Brief:
Repeat the full listing exactly.

-------

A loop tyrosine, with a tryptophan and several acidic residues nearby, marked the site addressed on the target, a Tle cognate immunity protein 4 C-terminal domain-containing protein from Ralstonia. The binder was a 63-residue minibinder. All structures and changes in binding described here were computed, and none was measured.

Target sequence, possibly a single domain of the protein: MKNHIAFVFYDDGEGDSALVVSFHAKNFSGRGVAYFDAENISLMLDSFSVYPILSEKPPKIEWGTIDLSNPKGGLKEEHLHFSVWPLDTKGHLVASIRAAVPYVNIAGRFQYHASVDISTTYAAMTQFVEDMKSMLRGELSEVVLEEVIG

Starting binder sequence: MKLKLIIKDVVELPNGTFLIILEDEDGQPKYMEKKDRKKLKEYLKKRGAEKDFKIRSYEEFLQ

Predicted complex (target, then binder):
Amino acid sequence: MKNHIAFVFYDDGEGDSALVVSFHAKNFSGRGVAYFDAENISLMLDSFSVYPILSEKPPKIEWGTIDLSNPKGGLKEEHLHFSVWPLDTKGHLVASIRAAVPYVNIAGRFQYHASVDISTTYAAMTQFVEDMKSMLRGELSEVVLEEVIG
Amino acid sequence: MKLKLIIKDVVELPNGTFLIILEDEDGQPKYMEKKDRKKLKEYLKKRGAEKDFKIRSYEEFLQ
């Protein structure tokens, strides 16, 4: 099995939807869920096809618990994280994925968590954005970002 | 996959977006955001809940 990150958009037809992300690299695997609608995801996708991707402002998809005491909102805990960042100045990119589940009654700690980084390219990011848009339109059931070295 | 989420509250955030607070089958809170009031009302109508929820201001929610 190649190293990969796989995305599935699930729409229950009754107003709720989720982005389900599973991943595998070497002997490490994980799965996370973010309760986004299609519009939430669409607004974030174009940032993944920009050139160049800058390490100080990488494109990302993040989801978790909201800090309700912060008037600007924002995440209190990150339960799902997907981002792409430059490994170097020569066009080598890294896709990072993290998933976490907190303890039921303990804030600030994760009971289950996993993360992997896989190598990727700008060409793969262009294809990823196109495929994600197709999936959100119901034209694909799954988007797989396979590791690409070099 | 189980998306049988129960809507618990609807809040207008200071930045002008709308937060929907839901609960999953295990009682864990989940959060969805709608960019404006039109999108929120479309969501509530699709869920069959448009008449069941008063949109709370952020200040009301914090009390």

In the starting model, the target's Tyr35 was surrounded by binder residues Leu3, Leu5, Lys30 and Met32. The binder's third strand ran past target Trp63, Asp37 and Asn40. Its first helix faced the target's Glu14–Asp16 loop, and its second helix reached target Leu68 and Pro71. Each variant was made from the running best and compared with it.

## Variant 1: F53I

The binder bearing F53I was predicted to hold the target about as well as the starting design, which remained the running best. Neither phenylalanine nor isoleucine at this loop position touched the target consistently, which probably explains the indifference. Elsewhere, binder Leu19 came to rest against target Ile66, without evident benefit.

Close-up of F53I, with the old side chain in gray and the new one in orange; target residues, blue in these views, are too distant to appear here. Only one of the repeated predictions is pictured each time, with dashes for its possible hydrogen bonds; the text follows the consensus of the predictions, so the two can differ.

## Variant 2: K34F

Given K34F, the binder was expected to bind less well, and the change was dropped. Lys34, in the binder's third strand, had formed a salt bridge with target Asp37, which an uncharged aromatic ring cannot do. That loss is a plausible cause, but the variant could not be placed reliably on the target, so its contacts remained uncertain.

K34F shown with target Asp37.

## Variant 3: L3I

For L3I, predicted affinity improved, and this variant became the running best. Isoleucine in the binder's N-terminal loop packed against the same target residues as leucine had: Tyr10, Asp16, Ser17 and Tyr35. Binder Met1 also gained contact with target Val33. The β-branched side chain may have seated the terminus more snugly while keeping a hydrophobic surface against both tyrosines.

-------

Your solution:
A loop tyrosine, with a tryptophan and several acidic residues nearby, marked the site addressed on the target, a Tle cognate immunity protein 4 C-terminal domain-containing protein from Ralstonia. The binder was a 63-residue minibinder. All structures and changes in binding described here were computed, and none was measured.

Target sequence, possibly a single domain of the protein: MKNHIAFVFYDDGEGDSALVVSFHAKNFSGRGVAYFDAENISLMLDSFSVYPILSEKPPKIEWGTIDLSNPKGGLKEEHLHFSVWPLDTKGHLVASIRAAVPYVNIAGRFQYHASVDISTTYAAMTQFVEDMKSMLRGELSEVVLEEVIG

Starting binder sequence: MKLKLIIKDVVELPNGTFLIILEDEDGQPKYMEKKDRKKLKEYLKKRGAEKDFKIRSYEEFLQ

Predicted complex (target, then binder):
Amino acid sequence: MKNHIAFVFYDDGEGDSALVVSFHAKNFSGRGVAYFDAENISLMLDSFSVYPILSEKPPKIEWGTIDLSNPKGGLKEEHLHFSVWPLDTKGHLVASIRAAVPYVNIAGRFQYHASVDISTTYAAMTQFVEDMKSMLRGELSEVVLEEVIG
Amino acid sequence: MKLKLIIKDVVELPNGTFLIILEDEDGQPKYMEKKDRKKLKEYLKKRGAEKDFKIRSYEEFLQ
């Protein structure tokens, strides 16, 4: 099995939807869920096809618990994280994925968590954005970002 | 996959977006955001809940 990150958009037809992300690299695997609608995801996708991707402002998809005491909102805990960042100045990119589940009654700690980084390219990011848009339109059931070295 | 989420509250955030607070089958809170009031009302109508929820201001929610 190649190293990969796989995305599935699930729409229950009754107003709720989720982005389900599973991943595998070497002997490490994980799965996370973010309760986004299609519009939430669409607004974030174009940032993944920009050139160049800058390490100080990488494109990302993040989801978790909201800090309700912060008037600007924002995440209190990150339960799902997907981002792409430059490994170097020569066009080598890294896709990072993290998933976490907190303890039921303990804030600030994760009971289950996993993360992997896989190598990727700008060409793969262009294809990823196109495929994600197709999936959100119901034209694909799954988007797989396979590791690409070099 | 189980998306049988129960809507618990609807809040207008200071930045002008709308937060929907839901609960999953295990009682864990989940959060969805709608960019404006039109999108929120479309969501509530699709869920069959448009008449069941008063949109709370952020200040009301914090009390």

In the starting model, the target's Tyr35 was surrounded by binder residues Leu3, Leu5, Lys30 and Met32. The binder's third strand ran past target Trp63, Asp37 and Asn40. Its first helix faced the target's Glu14–Asp16 loop, and its second helix reached target Leu68 and Pro71. Each variant was made from the running best and compared with it.

## Variant 1: F53I

The binder bearing F53I was predicted to hold the target about as well as the starting design, which remained the running best. Neither phenylalanine nor isoleucine at this loop position touched the target consistently, which probably explains the indifference. Elsewhere, binder Leu19 came to rest against target Ile66, without evident benefit.

Close-up of F53I, with the old side chain in gray and the new one in orange; target residues, blue in these views, are too distant to appear here. Only one of the repeated predictions is pictured each time, with dashes for its possible hydrogen bonds; the text follows the consensus of the predictions, so the two can differ.

## Variant 2: K34F

Given K34F, the binder was expected to bind less well, and the change was dropped. Lys34, in the binder's third strand, had formed a salt bridge with target Asp37, which an uncharged aromatic ring cannot do. That loss is a plausible cause, but the variant could not be placed reliably on the target, so its contacts remained uncertain.

K34F shown with target Asp37.

## Variant 3: L3I

For L3I, predicted affinity improved, and this variant became the running best. Isoleucine in the binder's N-terminal loop packed against the same target residues as leucine had: Tyr10, Asp16, Ser17 and Tyr35. Binder Met1 also gained contact with target Val33. The β-branched side chain may have seated the terminus more snugly while keeping a hydrophobic surface against both tyrosines.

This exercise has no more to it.